## Problem to work on:
After locating "A: Downward, the", return its line and all lines that follow through the end of the listing below, exactly; leave out pictures.

## Data for review:
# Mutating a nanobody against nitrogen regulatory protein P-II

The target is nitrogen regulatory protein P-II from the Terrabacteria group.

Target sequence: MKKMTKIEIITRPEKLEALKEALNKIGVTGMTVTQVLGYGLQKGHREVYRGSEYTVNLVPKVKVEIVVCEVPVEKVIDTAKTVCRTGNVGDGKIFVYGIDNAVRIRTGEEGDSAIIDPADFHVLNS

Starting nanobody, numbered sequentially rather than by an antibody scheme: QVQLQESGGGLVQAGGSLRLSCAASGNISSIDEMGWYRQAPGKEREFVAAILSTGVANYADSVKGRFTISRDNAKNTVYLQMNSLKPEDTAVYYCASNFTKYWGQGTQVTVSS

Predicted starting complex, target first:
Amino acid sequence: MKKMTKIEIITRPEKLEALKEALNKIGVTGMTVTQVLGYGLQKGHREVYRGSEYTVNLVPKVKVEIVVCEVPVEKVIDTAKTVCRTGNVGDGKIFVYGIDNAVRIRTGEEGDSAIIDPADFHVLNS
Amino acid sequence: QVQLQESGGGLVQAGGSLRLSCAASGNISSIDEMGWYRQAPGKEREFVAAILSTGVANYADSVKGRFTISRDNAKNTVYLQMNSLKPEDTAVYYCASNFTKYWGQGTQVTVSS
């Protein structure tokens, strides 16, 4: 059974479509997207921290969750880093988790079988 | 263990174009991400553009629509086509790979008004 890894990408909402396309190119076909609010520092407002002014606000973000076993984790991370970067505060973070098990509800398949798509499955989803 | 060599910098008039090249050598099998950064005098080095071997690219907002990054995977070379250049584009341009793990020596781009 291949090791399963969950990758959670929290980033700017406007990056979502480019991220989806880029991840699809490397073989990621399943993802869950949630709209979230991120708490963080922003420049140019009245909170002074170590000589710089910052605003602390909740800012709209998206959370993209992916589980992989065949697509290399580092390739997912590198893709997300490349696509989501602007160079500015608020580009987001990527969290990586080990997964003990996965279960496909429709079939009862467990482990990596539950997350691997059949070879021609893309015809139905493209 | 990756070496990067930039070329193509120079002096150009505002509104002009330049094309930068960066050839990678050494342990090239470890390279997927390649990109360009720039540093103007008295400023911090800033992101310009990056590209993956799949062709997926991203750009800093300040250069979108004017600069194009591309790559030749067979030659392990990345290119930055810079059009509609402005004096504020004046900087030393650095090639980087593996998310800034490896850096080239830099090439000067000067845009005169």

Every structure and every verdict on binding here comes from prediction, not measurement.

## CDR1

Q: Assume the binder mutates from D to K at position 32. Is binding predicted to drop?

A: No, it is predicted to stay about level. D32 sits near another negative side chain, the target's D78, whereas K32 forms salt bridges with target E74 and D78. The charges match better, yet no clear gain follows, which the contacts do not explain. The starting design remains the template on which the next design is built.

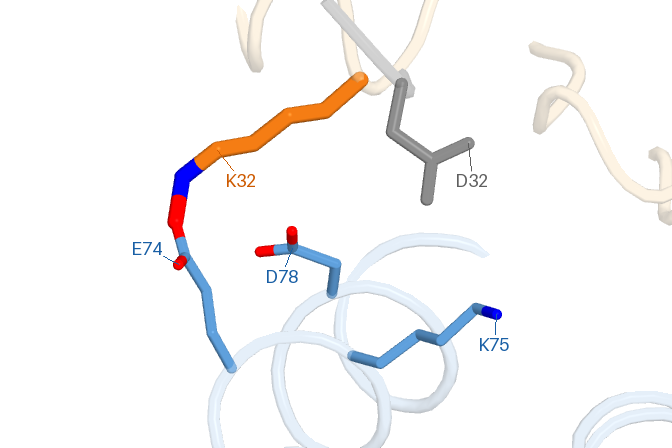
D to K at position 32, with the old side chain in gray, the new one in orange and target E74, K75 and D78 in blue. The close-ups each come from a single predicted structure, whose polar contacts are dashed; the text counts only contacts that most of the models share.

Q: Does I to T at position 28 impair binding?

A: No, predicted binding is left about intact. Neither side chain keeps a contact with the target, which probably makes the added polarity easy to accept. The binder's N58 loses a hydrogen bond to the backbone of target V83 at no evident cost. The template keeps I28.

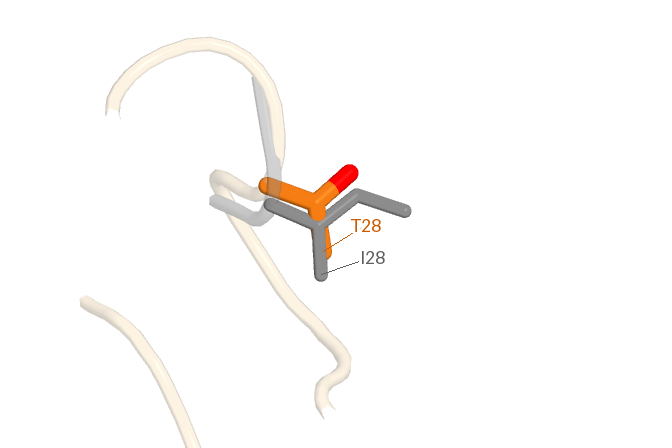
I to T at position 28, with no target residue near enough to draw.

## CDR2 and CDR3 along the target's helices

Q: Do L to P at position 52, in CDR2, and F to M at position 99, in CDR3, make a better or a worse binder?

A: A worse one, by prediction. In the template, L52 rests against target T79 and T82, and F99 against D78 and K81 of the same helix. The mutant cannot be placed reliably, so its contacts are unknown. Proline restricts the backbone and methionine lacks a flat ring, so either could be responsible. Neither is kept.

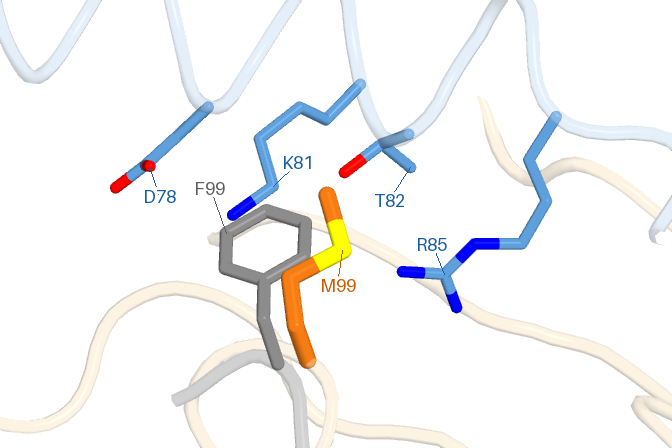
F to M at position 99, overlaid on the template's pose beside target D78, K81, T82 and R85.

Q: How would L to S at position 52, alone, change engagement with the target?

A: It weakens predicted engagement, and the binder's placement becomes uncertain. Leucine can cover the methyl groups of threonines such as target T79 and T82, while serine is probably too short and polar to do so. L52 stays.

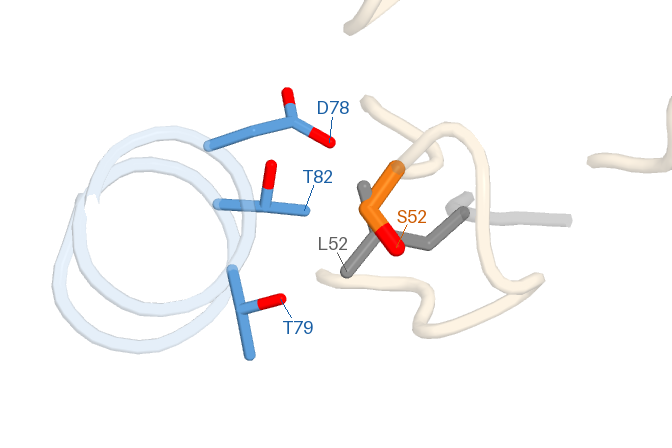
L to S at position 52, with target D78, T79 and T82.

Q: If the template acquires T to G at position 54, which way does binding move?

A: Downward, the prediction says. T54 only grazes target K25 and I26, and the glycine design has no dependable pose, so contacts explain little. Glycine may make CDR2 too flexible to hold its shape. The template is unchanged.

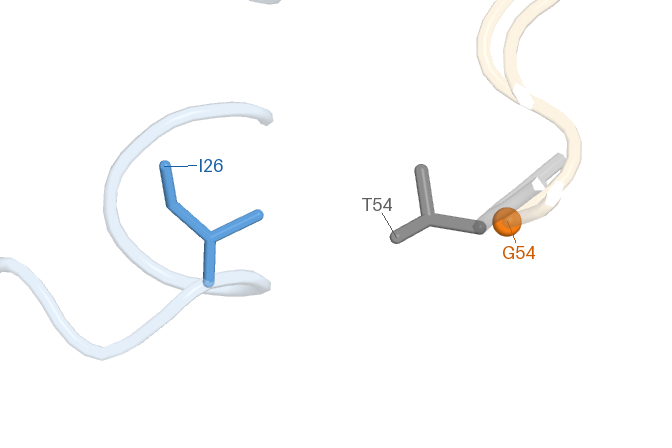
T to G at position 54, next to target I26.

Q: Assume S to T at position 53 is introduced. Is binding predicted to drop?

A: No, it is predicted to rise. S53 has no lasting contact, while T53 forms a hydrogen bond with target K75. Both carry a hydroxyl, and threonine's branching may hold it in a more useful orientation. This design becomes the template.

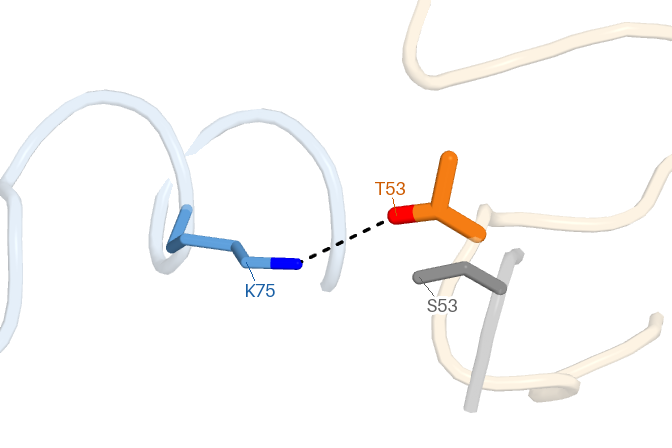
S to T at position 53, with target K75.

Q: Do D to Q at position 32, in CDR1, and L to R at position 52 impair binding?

## Response to this exercise:
A: Downward, the prediction says. T54 only grazes target K25 and I26, and the glycine design has no dependable pose, so contacts explain little. Glycine may make CDR2 too flexible to hold its shape. The template is unchanged.

T to G at position 54, next to target I26.

Q: Assume S to T at position 53 is introduced. Is binding predicted to drop?

A: No, it is predicted to rise. S53 has no lasting contact, while T53 forms a hydrogen bond with target K75. Both carry a hydroxyl, and threonine's branching may hold it in a more useful orientation. This design becomes the template.

S to T at position 53, with target K75.

Q: Do D to Q at position 32, in CDR1, and L to R at position 52 impair binding?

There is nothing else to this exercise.